Publié le par Andréanne Marquis

 

 

Je n'ai pas réussi à choisir un titre (ou une carrière)

 

Tous mes amis vous le diront, je suis la pire pour prendre des décisions.

 

Peu importe le sujet, tout ce que je sais c'est que je ne sais rien. Comme Socrate. Le restaurant où je veux manger, mes projets pour la fin de semaine, la chemise que j'ai envie de porter (la blanche avec les picots noirs ou la noire avec les picots blancs???) : je n'en sais rien. Nothing. Nada. Niet.

 

Le questionnement existentiel par excellence? Le choix de carrière. On doit tous y réfléchir, à un moment ou un autre. Pour certains, le débat est clos dès l'âge de 8 ans et demi. Pour d'autres, c'est plus compliqué. L'indécision étant possiblement mon trait de personnalité le plus dominant (j'en suis pas certaine), je fais partie de la deuxième catégorie.

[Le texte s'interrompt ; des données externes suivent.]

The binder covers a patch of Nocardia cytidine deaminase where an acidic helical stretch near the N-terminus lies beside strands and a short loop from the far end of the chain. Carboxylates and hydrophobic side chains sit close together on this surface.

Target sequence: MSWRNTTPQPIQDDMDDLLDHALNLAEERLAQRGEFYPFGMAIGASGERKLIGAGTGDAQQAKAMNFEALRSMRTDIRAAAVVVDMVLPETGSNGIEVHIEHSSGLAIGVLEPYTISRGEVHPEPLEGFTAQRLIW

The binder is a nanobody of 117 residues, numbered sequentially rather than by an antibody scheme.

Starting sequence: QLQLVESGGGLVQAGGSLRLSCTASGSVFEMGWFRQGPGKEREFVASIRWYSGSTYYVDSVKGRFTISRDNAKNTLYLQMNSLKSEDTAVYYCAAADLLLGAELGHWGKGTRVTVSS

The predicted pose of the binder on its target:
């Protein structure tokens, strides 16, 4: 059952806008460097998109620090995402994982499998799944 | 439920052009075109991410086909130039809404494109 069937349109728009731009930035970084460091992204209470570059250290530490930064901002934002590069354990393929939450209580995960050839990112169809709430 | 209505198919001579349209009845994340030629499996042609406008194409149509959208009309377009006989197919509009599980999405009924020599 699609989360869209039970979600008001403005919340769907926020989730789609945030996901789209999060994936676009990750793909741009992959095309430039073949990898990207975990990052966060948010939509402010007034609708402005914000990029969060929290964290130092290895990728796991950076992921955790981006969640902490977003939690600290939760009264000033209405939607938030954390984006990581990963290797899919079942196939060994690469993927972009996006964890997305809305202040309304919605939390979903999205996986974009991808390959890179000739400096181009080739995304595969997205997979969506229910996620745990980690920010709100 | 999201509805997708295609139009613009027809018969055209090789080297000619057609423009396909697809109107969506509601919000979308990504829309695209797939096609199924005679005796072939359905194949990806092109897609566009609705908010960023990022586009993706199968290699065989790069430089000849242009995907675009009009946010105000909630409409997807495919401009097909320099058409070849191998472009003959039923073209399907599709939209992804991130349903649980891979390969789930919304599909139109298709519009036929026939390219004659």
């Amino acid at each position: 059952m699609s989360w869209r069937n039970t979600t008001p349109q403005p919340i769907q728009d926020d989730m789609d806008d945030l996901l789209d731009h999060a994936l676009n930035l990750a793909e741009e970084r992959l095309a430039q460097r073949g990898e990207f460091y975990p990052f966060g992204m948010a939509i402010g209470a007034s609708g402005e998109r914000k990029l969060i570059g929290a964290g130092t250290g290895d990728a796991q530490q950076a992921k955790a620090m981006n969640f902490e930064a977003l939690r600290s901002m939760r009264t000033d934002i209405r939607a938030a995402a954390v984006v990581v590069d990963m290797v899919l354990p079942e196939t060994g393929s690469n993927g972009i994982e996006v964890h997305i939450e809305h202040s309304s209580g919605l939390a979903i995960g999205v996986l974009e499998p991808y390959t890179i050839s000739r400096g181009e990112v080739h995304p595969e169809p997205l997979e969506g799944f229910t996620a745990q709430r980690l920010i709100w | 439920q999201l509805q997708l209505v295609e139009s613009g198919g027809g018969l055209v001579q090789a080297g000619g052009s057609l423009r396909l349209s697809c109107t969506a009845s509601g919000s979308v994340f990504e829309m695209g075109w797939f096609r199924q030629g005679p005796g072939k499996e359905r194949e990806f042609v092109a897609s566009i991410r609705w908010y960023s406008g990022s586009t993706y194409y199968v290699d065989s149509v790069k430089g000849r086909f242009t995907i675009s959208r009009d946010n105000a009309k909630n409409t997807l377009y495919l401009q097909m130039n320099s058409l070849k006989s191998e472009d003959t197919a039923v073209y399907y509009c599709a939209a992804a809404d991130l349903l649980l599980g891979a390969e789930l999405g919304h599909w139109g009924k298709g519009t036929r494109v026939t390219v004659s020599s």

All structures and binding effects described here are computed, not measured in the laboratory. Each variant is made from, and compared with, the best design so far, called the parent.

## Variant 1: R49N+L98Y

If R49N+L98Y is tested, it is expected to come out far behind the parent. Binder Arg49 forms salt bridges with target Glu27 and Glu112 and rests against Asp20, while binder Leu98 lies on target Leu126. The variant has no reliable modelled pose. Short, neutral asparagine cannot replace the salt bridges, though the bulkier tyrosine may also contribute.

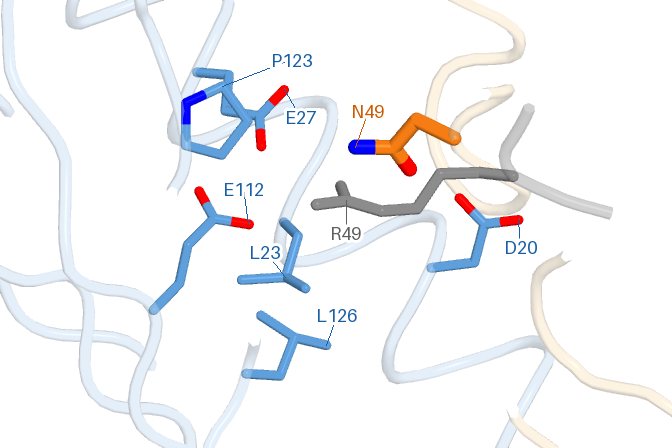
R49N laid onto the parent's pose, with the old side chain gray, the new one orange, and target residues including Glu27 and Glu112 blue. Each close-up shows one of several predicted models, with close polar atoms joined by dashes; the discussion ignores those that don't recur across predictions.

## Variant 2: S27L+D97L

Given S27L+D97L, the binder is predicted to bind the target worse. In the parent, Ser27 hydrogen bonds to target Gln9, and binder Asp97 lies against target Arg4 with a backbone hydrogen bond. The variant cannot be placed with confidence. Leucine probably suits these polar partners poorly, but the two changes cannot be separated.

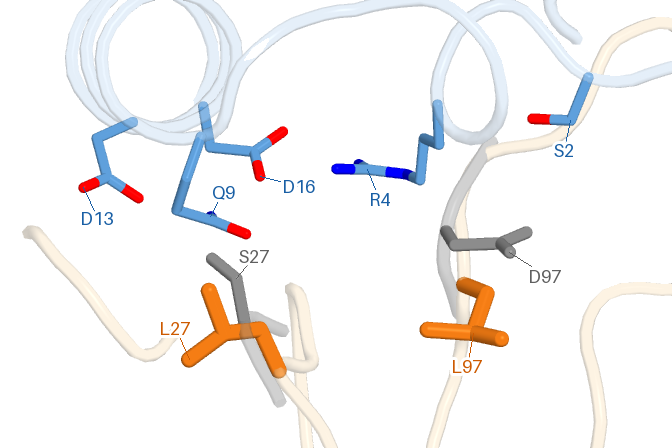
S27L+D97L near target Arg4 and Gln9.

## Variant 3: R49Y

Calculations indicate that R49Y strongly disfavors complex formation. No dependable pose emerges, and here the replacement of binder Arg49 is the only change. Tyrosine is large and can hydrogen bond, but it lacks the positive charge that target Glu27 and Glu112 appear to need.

Pour la poursuite de mes études au niveau universitaire, j'ai fait des demandes d'admission dans dix programmes différents. 10. Disons que ça a coûté assez cher de frais administratifs. 

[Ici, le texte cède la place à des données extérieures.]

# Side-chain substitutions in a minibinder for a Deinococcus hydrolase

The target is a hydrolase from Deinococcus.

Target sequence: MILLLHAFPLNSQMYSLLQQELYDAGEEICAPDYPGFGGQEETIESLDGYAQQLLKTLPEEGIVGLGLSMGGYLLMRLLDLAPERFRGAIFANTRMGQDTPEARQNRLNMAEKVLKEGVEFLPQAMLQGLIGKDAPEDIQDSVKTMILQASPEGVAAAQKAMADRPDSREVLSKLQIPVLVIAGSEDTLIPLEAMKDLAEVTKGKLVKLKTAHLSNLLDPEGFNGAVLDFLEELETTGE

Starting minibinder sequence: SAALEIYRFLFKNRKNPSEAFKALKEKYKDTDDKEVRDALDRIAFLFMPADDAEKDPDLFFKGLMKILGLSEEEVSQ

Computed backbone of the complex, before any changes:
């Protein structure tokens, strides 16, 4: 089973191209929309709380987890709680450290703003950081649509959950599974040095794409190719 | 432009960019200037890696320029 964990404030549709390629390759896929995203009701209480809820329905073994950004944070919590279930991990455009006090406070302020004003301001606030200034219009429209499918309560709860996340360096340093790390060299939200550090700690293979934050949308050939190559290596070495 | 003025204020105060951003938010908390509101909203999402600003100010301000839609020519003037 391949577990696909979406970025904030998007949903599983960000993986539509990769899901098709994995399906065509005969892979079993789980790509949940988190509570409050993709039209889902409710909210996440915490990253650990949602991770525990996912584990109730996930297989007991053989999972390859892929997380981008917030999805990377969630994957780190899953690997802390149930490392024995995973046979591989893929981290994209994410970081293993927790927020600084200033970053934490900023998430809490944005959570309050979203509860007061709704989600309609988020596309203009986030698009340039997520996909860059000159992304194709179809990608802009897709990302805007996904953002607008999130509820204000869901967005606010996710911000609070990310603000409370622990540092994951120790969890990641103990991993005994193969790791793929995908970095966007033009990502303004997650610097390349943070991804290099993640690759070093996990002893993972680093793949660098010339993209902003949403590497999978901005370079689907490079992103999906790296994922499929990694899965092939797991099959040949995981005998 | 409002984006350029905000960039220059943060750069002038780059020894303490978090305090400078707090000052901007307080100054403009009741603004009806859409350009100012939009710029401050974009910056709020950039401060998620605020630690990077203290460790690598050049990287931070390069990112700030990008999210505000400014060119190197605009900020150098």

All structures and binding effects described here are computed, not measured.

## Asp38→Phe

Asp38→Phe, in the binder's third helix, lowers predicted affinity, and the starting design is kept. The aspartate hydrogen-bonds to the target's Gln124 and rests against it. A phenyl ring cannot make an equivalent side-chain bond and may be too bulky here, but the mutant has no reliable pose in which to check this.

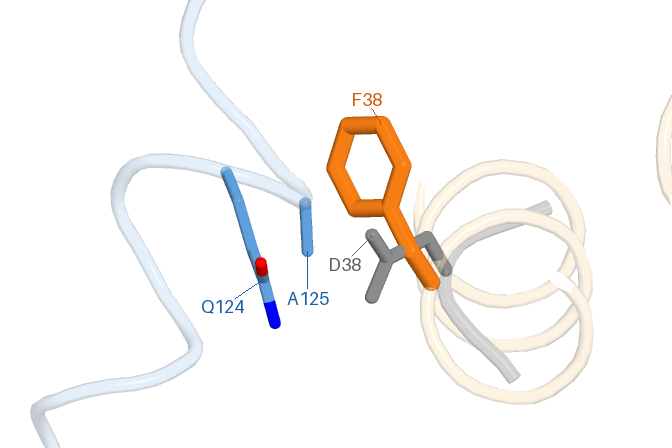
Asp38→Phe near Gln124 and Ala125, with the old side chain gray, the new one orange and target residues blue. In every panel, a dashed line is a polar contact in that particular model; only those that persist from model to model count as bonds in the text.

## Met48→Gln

Le pire, c'est qu'il ne s'agissait pas de plans A, B, C, D en ordre décroissant de priorité jusqu'à J, au cas où les premiers ne marcheraient pas. Non, c'était juste des plans tout court. Des plans aléatoires et désordonnés, un peu comme les questions dans ma tête au moment de faire mon choix.

Pour être honnête, je cherche encore. Pour être honnête, j'angoisse un peu.

 

Je connais par cœur les formations offertes, les professions connexes et les perspectives d'emplois dans les domaines qui m'intéressent. J'ai comparé les listes de cours, j'ai consulté les taux de placement et j'ai participé aux journées portes ouvertes de l'université deux fois plutôt qu'une. Après tout, c'est une décision importante à prendre et je ne voudrais pas me tromper quant à mon Avenir avec un grand A.

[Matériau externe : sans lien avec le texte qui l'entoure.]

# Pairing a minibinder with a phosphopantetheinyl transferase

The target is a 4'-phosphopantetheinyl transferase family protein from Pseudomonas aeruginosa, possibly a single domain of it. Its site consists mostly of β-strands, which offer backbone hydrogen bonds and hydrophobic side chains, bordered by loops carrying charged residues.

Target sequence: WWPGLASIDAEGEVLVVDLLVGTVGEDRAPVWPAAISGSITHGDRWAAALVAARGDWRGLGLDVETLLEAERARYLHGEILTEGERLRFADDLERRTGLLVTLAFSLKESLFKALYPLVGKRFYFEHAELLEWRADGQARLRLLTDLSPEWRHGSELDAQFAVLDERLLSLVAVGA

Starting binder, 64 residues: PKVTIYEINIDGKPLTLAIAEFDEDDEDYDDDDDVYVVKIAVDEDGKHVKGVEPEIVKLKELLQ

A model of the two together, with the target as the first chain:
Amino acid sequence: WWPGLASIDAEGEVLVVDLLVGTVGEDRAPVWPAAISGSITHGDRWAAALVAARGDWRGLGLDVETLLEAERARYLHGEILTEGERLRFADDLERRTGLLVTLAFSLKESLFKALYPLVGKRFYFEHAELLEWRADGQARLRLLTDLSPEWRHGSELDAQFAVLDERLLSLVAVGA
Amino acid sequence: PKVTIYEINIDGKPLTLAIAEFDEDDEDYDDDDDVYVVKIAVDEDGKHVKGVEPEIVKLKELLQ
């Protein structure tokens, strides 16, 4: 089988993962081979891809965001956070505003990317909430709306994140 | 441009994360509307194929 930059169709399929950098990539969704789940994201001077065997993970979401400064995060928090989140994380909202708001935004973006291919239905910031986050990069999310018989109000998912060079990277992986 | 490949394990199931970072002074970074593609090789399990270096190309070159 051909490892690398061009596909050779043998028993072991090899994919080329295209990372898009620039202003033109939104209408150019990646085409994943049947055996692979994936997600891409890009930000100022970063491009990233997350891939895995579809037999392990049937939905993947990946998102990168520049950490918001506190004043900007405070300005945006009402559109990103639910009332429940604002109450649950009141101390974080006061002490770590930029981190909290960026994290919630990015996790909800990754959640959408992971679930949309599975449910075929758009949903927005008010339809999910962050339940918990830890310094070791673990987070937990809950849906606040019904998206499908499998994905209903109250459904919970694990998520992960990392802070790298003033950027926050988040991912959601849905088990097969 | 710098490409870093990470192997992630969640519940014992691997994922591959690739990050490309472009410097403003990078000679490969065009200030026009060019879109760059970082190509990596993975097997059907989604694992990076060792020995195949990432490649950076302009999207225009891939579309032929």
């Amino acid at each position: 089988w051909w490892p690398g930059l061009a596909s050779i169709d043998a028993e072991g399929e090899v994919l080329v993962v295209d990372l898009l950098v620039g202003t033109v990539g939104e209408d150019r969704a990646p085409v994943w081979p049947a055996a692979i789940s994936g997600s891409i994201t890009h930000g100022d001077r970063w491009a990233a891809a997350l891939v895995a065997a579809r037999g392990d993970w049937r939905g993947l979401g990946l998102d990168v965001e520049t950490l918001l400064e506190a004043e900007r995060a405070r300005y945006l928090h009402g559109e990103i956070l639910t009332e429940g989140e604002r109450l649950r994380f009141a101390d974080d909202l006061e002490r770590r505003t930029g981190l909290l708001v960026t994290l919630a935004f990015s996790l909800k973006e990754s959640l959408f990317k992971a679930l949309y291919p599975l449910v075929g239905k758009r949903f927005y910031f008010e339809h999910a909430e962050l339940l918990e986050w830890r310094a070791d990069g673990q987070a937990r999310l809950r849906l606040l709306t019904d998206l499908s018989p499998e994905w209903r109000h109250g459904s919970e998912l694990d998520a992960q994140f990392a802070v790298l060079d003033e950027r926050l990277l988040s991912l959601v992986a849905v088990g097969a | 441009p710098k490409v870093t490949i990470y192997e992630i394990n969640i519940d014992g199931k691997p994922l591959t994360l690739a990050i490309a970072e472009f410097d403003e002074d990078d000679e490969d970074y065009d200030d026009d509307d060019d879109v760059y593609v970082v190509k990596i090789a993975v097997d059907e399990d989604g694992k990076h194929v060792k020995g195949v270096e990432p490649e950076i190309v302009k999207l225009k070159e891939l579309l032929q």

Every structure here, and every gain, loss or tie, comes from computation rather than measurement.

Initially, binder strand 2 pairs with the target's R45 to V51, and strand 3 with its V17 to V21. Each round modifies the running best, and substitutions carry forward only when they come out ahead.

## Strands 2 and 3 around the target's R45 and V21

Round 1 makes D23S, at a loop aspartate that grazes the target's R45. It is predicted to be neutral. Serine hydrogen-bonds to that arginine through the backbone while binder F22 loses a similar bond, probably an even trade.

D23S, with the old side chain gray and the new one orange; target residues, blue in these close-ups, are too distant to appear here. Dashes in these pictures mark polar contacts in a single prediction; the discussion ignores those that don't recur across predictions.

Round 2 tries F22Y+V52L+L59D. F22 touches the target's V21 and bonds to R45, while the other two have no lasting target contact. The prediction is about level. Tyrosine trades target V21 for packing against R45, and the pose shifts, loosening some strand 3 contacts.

Dans l'état actuel des choses, l'âge d'admissibilité à la pension de retraite sera de 67 ans au Canada à partir de 2029. Supposons que j'entre sur le marché du travail immédiatement après la fin de mon bac (#dreambig). J'aurai alors 23 ans ; je devrai travailler pendant 44 ans.

Quatre décennies que je dois commencer à planifier tout de suite, maintenant, alors que j'en ai tout juste deux au compteur et que mes principales expériences en tant qu'être humain jusqu'à présent consistent à… à quoi en fait? Avoir de beaux bulletins? De beaux souliers? Faire rire les gens sur Internet parfois? Rien de très utile lorsqu'il s'agit de tracer mon itinéraire professionnel avec un sens de l'orientation inexistant.

Bien sûr, je sais que rien n'est définitif. Il n'est jamais trop tard pour changer d'idée. Il y a des journalistes qui deviennent avocats, des musiciens qui deviennent ingénieurs et des gynécologues-oncologues qui font partie d'un groupe rock (même pas une blague).

« Il y a autant de parcours que de personnes », que les gens disent. C'est vrai. Le problème est qu'il faut commencer quelque part et je n'ai toujours pas choisi quelle chemise j'ai envie de porter.